You no longer need a phone company truck or a physical office in Los Angeles to own a 424 line. With a cloud phone provider the whole thing is handled online, and a new number can be live the same day. Because the Westside and South Bay are in such high demand, the sooner you claim one the better — but the steps are straightforward:

How to get a 424 phone number
  • Choose a cloud phone provider — pick a virtual phone service that offers 424 numbers and the features your team needs.
  • Select your 424 number — search the available inventory and claim a number that suits your business, or port one you already use.
  • Set up routing and features — point calls to your team, add voicemail, an auto-attendant, business hours and call forwarding.
  • Start calling — make and receive calls from a laptop, desk phone or mobile app, showing your local 424 identity every time.

Spotting and Avoiding 424 Scam Calls

A local area code builds trust, and unfortunately scammers know it. "Neighbor spoofing" makes a fraudulent call appear to come from a nearby 424 number so it looks safe to answer. A few habits keep you a step ahead:

Spotting and avoiding 424 scam calls
  • Watch for pressure and urgency — real agencies and businesses do not demand that you act "right now" or the account will be closed.
  • Be wary of odd payment demands — gift cards, wire transfers and cryptocurrency are the calling cards of a scam, never a legitimate bill.
  • Do not trust caller ID alone — a 424 number on the screen can be faked; the local code is no guarantee the caller is who they claim.
  • Hang up and call back on a number you trust — reach the bank, utility or agency directly using a number from a statement or official website.
  • Report the call — logging unwanted calls with the authorities helps regulators track and shut down the operations behind them.
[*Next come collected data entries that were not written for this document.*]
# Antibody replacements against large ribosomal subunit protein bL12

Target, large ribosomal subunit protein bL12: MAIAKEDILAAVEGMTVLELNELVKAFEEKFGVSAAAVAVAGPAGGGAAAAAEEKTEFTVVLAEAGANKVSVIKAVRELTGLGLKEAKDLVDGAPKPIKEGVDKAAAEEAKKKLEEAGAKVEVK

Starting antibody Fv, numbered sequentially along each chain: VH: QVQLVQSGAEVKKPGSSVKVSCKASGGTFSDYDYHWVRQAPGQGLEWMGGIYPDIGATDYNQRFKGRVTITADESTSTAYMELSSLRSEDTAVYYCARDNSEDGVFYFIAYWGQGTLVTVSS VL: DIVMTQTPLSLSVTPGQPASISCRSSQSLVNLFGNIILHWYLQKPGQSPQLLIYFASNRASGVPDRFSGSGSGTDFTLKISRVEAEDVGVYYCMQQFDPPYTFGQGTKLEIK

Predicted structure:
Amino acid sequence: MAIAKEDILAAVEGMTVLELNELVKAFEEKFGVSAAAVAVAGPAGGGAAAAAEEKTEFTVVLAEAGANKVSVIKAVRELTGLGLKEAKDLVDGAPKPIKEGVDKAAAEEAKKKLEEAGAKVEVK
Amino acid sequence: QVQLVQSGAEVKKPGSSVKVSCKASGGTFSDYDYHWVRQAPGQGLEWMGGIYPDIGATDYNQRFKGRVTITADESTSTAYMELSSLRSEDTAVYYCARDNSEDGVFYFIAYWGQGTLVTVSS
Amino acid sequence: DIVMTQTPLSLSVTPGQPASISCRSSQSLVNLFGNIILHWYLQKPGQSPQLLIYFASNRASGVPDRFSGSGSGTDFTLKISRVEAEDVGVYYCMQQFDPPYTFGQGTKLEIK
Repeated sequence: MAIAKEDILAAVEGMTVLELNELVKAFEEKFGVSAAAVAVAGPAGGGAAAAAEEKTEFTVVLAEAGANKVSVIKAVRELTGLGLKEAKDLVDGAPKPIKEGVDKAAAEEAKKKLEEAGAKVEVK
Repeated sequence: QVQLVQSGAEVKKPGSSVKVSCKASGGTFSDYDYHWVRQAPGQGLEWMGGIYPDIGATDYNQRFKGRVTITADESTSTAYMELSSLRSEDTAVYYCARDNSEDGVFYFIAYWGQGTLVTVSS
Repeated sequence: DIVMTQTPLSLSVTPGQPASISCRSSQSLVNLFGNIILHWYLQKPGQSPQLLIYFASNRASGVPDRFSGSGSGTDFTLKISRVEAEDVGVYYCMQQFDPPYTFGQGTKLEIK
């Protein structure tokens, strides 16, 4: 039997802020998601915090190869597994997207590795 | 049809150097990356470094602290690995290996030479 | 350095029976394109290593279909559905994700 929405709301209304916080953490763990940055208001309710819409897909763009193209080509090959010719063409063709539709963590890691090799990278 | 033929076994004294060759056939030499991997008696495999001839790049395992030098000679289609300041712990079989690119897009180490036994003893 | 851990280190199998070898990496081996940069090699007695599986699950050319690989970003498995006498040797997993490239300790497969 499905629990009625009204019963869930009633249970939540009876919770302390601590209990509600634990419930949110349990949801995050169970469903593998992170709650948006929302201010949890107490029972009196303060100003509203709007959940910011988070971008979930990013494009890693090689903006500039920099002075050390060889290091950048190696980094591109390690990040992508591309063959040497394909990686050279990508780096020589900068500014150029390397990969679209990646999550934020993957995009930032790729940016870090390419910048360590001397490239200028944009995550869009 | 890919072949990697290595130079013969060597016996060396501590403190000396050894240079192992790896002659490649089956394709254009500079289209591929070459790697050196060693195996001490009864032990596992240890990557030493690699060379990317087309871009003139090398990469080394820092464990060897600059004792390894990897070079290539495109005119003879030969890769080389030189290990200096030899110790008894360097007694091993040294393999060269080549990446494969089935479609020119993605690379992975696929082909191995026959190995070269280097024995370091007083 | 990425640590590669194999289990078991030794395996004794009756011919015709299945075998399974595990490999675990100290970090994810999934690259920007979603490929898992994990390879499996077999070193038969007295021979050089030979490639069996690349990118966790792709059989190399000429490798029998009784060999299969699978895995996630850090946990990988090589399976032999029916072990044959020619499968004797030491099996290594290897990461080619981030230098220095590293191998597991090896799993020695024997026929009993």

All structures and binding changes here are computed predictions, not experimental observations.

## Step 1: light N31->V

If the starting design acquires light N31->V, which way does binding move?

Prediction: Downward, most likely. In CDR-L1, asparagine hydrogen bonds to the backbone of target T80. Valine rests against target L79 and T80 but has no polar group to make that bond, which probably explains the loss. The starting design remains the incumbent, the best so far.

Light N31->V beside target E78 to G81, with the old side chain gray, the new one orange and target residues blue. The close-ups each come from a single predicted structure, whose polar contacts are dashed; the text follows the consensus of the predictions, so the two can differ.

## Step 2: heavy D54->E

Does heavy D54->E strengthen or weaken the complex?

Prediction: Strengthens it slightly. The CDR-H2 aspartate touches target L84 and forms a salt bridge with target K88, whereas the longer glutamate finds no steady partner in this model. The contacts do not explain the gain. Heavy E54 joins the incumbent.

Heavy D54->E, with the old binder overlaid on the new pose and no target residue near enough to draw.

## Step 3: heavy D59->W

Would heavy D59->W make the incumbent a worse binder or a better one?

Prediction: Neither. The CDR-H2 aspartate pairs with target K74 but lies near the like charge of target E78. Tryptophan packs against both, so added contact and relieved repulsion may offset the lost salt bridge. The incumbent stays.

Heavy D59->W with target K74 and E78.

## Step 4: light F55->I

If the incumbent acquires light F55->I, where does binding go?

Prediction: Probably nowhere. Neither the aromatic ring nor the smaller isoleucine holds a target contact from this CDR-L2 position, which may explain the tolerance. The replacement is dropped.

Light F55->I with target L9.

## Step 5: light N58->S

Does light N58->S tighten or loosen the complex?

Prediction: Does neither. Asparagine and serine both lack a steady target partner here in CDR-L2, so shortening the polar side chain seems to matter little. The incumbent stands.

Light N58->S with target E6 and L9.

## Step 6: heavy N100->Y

The Future of the 424 Area Code

With 424 overlaying 310 since 2006, the Westside and South Bay now have a deep, shared pool of numbers to draw on, so another split is off the table — the region will keep its exact footprint indefinitely. The bigger story is demand: because 310 numbers are scarce and prized, most new lines are now issued as 424, and the two codes will keep working side by side. The City of Los Angeles remains one of the largest business, entertainment and trade hubs in the world, and its appetite for phone numbers keeps growing, which is exactly why the overlay was needed. For a business, the takeaway is simple: a local 424 number gives you an authentic Los Angeles presence today, and it will read as genuinely local for many years to come.

Conclusion

The 424 area code is far more than three digits — it is the second phone identity of Los Angeles' Westside and South Bay, from the hills of Beverly Hills and the sand at Santa Monica to the beach cities of the South Bay and the harbor at San Pedro. Born in 2006 as California's first overlay, it shares every street with the storied 310 and secured the region's future without forcing anyone to change their number. For any business hoping to connect with the Los Angeles market, a local 424 number is one of the most recognizable and authentic ways to belong.